The fact that attempts were made to procure an explanation from Mr
Geduld only adds to that justification.
I
am also prepared to accept that there may have been some ambiguity
with regard to the order insofar as minutes of 2007 are concerned
although for reasons that will become apparent presently I am not
prepared to leave the matter there.
Turning
to the financial statements I consider that there has been a blatant
disregard of the Court orders, to the extent that
the least one
could have expected from the respondents, after the sheer weight of
demand and litigation was that it, to provide
evidence from the
applicable bank that there had been no bank statements for the
period under review. To the extent, given all
the opportunity that I
had given to the parties to settle this matter, that evidence was
the least that could have been expected
form respondents to show
that no financial activity took place in 2006 Simply to continue to
insist that no activity took place
when applicant has provided at
least some existence of members subscriptions having been paid is an
act in contempt of three
court orders granted and during which
period the Courts have shown extraordinary patience in seeking to
ensure compliance therewith.
The
question arises as to an appropriate order under these
circumstances.
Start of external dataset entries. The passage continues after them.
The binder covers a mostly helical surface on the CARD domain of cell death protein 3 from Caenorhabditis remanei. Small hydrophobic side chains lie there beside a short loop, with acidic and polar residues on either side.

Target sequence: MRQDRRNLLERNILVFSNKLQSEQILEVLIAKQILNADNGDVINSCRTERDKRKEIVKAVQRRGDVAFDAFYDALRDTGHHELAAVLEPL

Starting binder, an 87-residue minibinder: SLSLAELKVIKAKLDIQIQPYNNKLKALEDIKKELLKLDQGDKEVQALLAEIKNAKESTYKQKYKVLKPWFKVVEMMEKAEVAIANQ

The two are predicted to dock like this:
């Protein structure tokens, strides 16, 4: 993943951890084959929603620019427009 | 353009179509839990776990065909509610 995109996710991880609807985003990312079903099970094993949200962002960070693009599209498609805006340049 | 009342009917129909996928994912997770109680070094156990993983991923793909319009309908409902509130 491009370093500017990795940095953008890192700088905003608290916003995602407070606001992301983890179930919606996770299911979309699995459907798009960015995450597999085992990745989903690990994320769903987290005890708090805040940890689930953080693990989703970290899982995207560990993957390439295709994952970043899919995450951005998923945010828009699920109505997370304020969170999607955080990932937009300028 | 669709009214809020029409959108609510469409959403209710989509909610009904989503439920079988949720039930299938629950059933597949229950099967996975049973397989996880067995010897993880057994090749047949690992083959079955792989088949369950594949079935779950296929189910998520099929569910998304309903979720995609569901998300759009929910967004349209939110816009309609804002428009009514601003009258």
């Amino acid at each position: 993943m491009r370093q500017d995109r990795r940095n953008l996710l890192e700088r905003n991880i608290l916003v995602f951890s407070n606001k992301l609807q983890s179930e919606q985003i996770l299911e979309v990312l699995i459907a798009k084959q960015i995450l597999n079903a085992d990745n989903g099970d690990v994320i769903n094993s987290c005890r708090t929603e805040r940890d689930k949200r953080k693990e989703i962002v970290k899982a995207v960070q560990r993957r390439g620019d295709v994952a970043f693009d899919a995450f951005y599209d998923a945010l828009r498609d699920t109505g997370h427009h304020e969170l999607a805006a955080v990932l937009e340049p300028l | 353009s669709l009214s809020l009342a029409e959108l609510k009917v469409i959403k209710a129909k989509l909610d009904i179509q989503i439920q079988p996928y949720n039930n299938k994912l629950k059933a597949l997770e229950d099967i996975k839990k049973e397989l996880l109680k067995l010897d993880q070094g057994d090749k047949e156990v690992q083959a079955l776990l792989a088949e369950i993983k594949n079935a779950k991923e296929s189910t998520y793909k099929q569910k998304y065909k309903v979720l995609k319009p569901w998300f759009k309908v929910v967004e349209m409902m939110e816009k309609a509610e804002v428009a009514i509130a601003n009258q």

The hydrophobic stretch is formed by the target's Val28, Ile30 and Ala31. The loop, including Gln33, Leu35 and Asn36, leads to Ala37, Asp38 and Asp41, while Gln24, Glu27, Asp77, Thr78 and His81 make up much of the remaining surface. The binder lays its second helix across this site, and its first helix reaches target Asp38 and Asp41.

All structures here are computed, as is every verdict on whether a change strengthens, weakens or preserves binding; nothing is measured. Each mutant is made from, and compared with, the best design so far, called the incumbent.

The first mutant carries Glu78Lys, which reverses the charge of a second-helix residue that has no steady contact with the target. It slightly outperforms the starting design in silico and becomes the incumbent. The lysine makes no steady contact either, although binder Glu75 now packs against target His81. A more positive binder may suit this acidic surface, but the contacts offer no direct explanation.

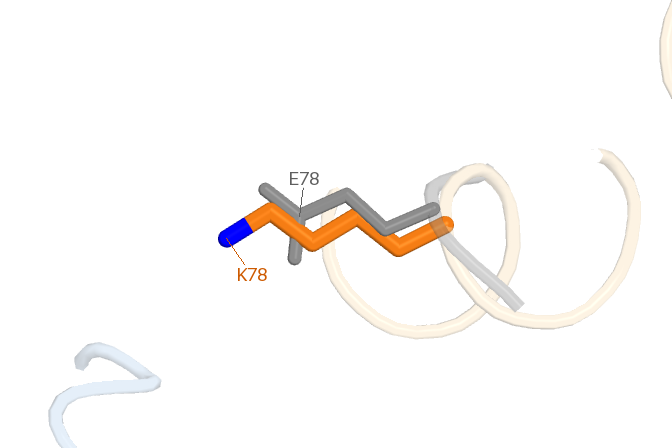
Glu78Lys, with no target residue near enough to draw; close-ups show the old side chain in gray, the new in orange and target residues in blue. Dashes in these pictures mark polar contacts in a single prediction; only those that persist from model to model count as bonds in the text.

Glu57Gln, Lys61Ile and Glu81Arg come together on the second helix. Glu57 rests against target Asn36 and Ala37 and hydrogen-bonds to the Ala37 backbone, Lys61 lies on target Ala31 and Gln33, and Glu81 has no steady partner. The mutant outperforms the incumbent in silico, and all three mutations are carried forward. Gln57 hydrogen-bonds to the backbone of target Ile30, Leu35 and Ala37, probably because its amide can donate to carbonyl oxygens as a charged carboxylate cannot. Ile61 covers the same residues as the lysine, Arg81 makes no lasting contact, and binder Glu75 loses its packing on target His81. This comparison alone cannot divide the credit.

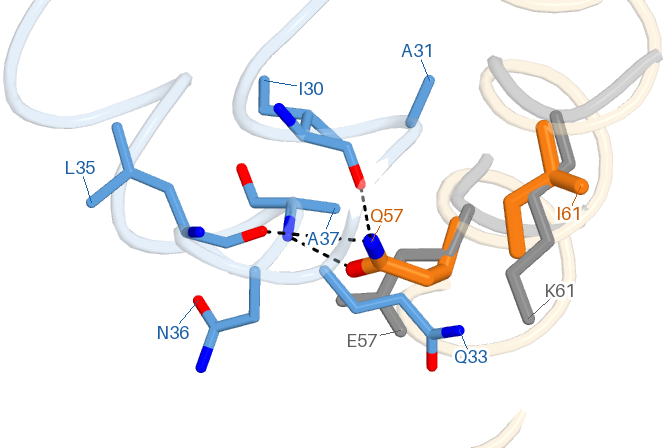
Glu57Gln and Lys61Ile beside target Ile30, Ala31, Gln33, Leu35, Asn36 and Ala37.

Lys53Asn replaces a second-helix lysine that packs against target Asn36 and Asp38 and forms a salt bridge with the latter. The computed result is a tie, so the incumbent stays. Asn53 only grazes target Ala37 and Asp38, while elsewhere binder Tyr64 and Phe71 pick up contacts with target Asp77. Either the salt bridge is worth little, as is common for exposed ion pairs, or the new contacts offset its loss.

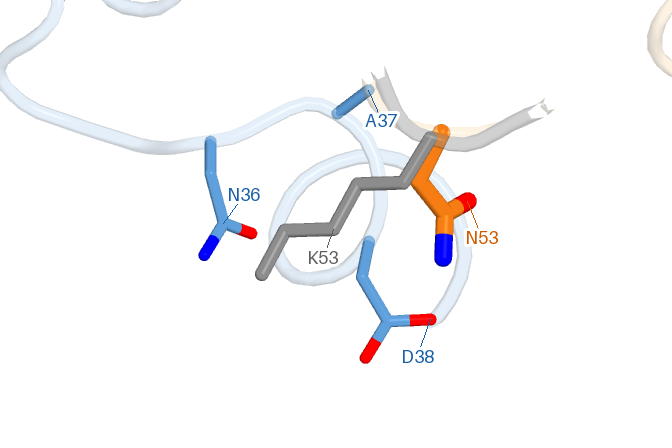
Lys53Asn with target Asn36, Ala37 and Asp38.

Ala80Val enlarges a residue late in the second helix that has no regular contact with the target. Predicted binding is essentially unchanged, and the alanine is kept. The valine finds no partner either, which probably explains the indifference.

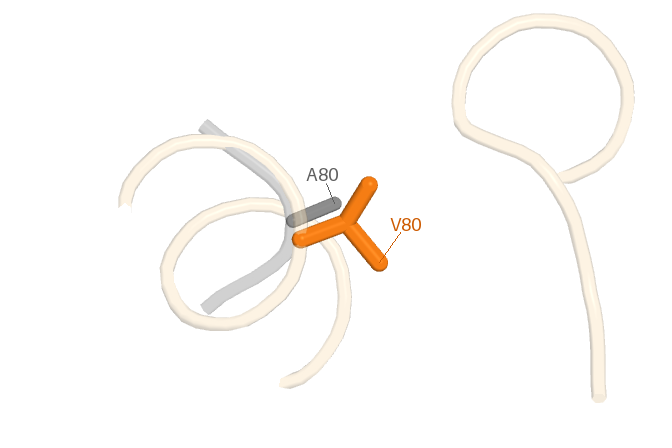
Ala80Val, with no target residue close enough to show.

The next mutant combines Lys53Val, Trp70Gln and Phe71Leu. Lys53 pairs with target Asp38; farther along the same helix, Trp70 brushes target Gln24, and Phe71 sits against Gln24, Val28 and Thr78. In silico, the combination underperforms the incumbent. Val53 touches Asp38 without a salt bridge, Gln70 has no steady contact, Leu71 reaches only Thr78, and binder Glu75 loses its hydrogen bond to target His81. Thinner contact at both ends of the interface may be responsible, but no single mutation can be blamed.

On the basis of what I have already said there has
been an attempt, or at least a plausible version at explaining why
substantial compliance with the order have been undertaken.
To
impose a harsh sanction on the breaches would be disproportional to
the misconduct.
For
these reasons the following order is made:
The
FIRST,
SECOND AND THIRD RESPONDENTS ARE FOUND TO BE IN CONTEMPT OF THE
ORDER OF COURT OF 14 DECEMBER 2007
.
A
FINE OF R500 (FIVE HUNDRED RAND) WILL BE IMPOSED
on the three respondents individually, suspended on condition that
the respondents produce;
a.
An
explanation from the applicable banking institution of first
respondent at to whether any banking accounts were opened or
operated during the period of 2006;
b.
The
complete minutes of all meetings which were held, or in terms of
which the Association is constitutionally bound to convene
such
meetings for the period November 2006 to December 2007. In the event
that no such minutes can be made available, a proper
and full
explanation on affidavit must be provided.
c.
The
respondents have six weeks from the date of this order to so comply.
3.
The financial and organisational state of first respondent is
hereby referred to the Provincial Registrar of Taxis Association
who is instructed to produce a report within three months of this
court order and to provide such report to this Court, which
will
then determine any further course of conduct which may be
applicable to the dispute.
There
is no order as to costs, save for today's hearing, being 26 May
2008 in which respondents jointly and severally, each
to pay the
other to be absorbed, are ordered to pay applicant's costs.